Нет ничего удивительного, что в мартовском номере 2020 года светский аналитический ежемесячник Tatler выпустил колонку, посвященную карго-культивированию зарубежных терминов FOMO (fear of missing out) и JOMO (joy of missing out). Мол, страх пропустить что-то классное сменился радостью, что ты пропустил что-то, что другие считают классным, но ты уже тертый калач и знаешь точно, что не пропустил ничего. Как раз к моменту выхода этого текста в свет коронавирус захватил мир, и все отправились на карантин проверять свое JOMO на прочность. Эксперимент, конечно, не чистый: до поры до времени каждый сидел дома с гарантией, что ничего не пропускает. И все-таки как бы ни сетовали светские львицы на непомерную загруженность вечеринками до локдауна, от его объявления до первого инстаграм-челленджа типа «смотрите, как я в вечернем платье и лучших бриллиантах выношу мусор» прошло не больше недели.
Дальше онлайн начал стремительно воспроизводить формы активности, к которым мы привыкли в офлайне, будь то тренировка или поход в музей. Светских увеселений эта тенденция тоже коснулась. Ежевечерне инстаграм и другие соцсети заполнялись свидетельствами званых ужинов, прямыми эфирами с интервью или лекциями. Светские фотографы овладели техниками удаленных репортажных съемок, популярные шефы придумали, как подать ужин из семи перемен на сто персон через курьеров, ведущие благотворительных аукционов научились строго и озорно смотреть в глаза каждому потенциальному жертвователю через объектив камеры на ноутбуке. Как только ограничения ослабили, герои светских хроник кинулись встречаться, хотя до этого уверяли, что им и онлайн очень друг с другом хорошо.

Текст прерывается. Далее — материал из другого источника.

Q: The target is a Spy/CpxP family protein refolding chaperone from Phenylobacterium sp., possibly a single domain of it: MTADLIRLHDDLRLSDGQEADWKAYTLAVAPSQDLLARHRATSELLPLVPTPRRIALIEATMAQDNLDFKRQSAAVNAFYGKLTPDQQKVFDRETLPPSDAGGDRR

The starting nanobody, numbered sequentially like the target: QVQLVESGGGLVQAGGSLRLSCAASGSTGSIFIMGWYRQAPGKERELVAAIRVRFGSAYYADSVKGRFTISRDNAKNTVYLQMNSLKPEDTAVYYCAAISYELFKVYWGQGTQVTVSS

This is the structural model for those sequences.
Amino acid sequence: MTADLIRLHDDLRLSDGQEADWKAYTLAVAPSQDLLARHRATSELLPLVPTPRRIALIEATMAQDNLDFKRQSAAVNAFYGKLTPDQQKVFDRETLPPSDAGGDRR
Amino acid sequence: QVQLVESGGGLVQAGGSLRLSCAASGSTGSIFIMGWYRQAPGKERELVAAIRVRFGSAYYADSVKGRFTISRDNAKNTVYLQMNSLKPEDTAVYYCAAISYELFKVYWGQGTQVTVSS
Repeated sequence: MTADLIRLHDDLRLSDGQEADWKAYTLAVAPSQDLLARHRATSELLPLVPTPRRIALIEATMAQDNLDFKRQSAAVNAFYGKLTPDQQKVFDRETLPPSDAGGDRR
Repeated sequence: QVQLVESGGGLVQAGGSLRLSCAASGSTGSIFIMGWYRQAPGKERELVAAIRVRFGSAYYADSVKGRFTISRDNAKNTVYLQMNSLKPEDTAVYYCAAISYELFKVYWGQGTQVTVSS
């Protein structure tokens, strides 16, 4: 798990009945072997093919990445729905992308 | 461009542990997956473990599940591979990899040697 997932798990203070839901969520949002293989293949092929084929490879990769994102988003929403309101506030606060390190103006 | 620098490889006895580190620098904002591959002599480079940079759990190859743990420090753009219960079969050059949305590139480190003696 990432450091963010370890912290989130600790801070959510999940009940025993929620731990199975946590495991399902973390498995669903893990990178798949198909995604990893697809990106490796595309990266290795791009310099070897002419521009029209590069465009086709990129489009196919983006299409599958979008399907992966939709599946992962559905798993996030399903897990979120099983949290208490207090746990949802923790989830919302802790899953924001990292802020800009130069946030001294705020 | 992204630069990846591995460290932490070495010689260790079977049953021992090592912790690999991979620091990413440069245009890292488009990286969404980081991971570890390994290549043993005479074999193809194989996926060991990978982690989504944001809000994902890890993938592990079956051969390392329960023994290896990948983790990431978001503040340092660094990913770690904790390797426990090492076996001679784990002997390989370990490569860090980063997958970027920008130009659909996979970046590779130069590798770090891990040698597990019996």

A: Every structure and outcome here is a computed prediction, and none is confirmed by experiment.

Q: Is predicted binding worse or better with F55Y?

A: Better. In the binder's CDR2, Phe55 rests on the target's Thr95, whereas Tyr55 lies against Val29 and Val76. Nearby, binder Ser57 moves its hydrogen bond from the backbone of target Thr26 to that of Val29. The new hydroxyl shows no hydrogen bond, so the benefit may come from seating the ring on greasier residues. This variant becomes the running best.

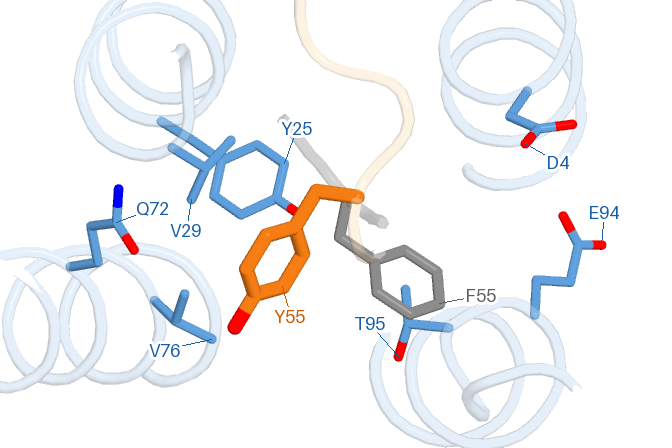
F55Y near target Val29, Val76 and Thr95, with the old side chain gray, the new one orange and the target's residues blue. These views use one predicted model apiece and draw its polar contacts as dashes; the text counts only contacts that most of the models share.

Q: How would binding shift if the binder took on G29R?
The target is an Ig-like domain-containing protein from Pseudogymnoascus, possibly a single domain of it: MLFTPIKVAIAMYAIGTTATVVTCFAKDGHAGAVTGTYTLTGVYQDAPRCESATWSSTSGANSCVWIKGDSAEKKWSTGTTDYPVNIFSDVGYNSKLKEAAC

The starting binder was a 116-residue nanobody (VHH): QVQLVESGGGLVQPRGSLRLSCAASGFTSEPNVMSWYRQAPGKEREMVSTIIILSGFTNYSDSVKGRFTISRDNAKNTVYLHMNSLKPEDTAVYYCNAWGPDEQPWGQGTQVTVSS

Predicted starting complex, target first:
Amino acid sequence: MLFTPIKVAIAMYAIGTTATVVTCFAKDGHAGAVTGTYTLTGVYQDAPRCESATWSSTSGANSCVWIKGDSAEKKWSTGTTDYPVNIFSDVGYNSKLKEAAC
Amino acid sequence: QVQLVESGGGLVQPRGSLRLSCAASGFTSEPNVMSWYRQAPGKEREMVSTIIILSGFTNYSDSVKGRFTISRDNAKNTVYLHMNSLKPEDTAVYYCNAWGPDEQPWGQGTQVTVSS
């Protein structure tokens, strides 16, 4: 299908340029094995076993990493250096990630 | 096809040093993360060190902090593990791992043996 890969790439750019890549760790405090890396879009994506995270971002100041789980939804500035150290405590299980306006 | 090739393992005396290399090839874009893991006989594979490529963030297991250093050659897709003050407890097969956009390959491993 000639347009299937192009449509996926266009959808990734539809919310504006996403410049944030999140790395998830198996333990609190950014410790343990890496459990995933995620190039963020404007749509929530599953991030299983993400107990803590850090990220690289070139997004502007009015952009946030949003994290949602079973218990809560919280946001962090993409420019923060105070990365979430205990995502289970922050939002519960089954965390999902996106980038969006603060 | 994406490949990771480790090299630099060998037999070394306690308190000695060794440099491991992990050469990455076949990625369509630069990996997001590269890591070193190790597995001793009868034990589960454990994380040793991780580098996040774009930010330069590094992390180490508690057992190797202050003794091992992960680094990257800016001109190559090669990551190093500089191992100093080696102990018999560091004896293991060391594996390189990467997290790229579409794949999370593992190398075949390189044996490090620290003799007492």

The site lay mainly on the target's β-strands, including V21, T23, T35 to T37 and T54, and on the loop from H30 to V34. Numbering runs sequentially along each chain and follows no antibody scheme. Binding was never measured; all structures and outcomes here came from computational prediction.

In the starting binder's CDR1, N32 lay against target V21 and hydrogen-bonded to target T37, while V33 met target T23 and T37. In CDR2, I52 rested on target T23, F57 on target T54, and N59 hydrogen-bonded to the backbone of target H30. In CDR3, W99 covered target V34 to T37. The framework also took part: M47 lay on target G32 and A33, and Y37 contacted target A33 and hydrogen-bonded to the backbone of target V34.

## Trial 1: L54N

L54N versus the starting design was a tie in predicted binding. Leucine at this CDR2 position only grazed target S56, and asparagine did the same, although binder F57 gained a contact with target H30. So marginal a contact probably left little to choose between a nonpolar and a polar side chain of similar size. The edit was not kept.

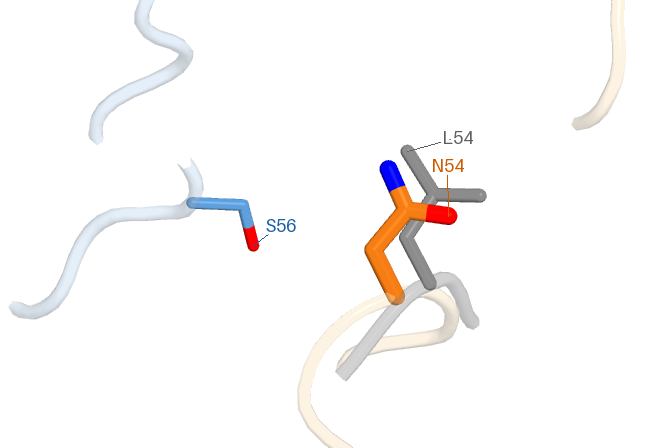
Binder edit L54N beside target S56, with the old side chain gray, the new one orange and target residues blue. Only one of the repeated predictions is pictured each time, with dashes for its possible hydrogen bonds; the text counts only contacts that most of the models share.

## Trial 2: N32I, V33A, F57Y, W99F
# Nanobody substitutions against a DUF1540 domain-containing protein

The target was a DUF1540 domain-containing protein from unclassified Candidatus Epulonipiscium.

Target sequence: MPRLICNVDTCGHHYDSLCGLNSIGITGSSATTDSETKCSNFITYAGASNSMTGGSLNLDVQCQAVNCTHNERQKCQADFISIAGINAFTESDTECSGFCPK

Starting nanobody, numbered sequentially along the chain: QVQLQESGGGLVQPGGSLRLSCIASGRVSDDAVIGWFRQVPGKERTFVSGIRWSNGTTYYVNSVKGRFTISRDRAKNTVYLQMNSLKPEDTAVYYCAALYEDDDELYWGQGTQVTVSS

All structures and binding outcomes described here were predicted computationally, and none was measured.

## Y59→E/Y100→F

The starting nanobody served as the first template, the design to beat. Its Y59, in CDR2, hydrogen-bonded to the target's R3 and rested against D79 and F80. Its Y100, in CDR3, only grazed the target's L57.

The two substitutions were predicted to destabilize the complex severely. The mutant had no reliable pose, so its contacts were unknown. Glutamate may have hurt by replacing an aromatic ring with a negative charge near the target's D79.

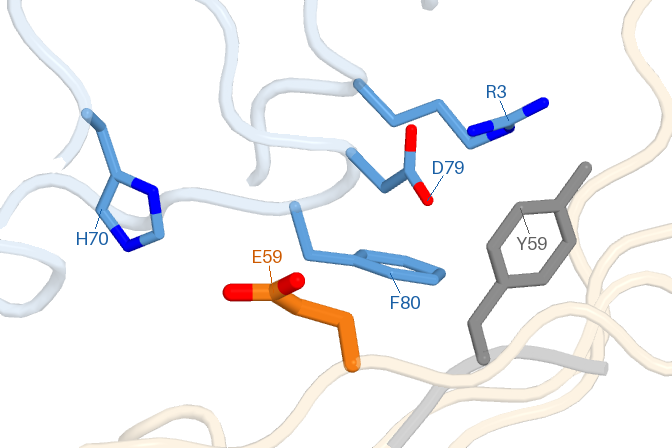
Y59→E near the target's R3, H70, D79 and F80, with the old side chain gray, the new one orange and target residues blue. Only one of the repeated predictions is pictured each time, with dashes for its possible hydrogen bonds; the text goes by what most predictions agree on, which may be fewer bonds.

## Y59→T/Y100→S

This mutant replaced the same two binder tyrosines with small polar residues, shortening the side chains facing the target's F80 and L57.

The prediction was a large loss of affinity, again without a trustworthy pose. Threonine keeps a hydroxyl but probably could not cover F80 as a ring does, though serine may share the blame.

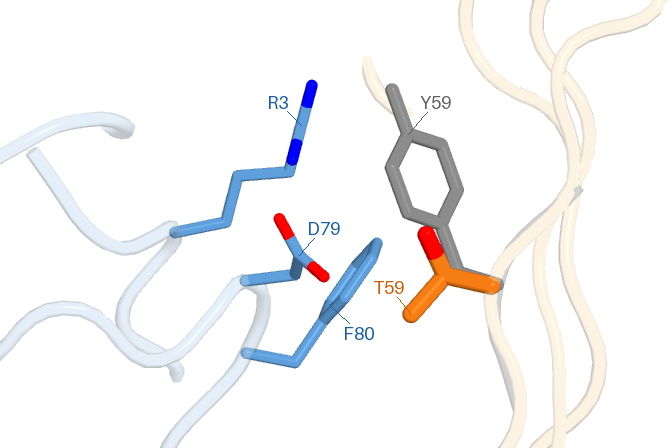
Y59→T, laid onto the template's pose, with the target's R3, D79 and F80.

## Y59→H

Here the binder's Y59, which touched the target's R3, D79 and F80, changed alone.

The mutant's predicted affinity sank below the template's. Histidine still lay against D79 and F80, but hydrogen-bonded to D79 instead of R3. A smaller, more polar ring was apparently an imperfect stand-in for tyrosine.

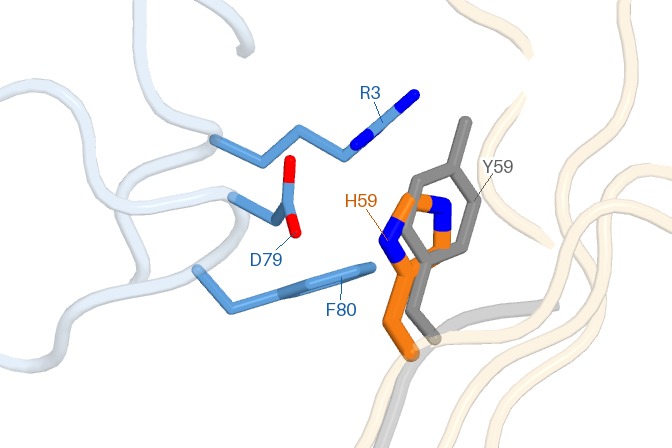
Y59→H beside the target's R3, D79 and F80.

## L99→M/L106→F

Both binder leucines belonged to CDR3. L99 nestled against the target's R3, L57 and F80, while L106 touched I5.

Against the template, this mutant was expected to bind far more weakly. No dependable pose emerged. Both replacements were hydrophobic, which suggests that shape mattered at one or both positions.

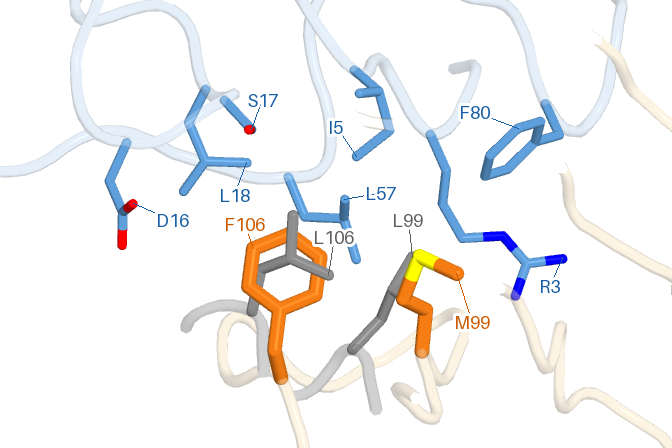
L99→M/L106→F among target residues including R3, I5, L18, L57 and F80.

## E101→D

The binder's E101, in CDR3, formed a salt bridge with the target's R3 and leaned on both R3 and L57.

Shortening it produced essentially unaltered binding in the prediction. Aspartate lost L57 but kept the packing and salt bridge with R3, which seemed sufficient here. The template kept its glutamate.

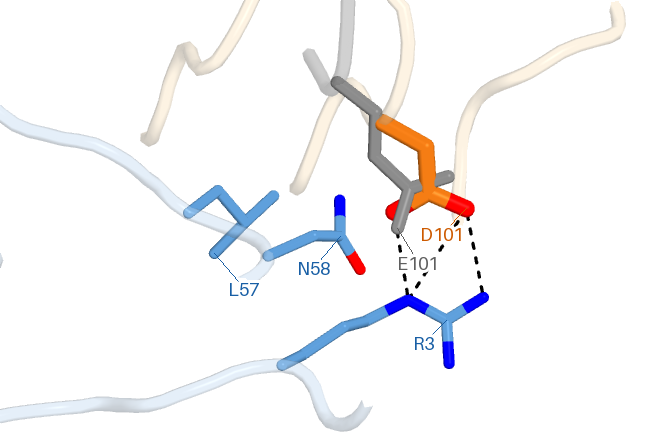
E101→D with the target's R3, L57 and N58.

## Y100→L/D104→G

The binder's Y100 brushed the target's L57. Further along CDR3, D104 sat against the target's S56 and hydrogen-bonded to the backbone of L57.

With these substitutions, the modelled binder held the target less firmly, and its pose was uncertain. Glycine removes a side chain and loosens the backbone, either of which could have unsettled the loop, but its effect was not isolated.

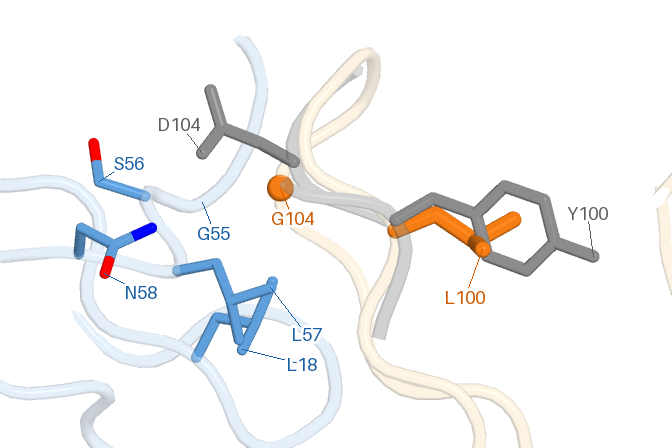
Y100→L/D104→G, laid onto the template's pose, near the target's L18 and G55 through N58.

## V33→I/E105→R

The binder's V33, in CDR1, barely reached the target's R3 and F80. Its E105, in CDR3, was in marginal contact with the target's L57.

В июле и августе стало очевидно, что каникулы сильнее любых других обстоятельств: почти ничего не случалось в Москве, все фигуранты разлетелись. Упрямые — в Европу, оптимисты — в российские регионы. Зато уже с начала сентября и до новых пиков заболеваемости график светских мероприятий если не дотянулся до благостного 2007-го, то точно вышел на докрымский уровень. Когда статистика заболевших за сутки стала превышать весеннюю, светские собрания стали компактнее и тише, но, если кто-то пытался снова устроить зум-вечеринку, она проходила с кромешным неуспехом. Хотя понятно, что, если нас снова совсем закроют, в онлайне снова что-нибудь придумают. В общем, как бы свысока к светской жизни ни относились абсолютно все — и те, кто ею живут, и те, кто ее игнорируют, и те, кому она недоступна,— она, как выяснилось, совершенно необходима и непобедима.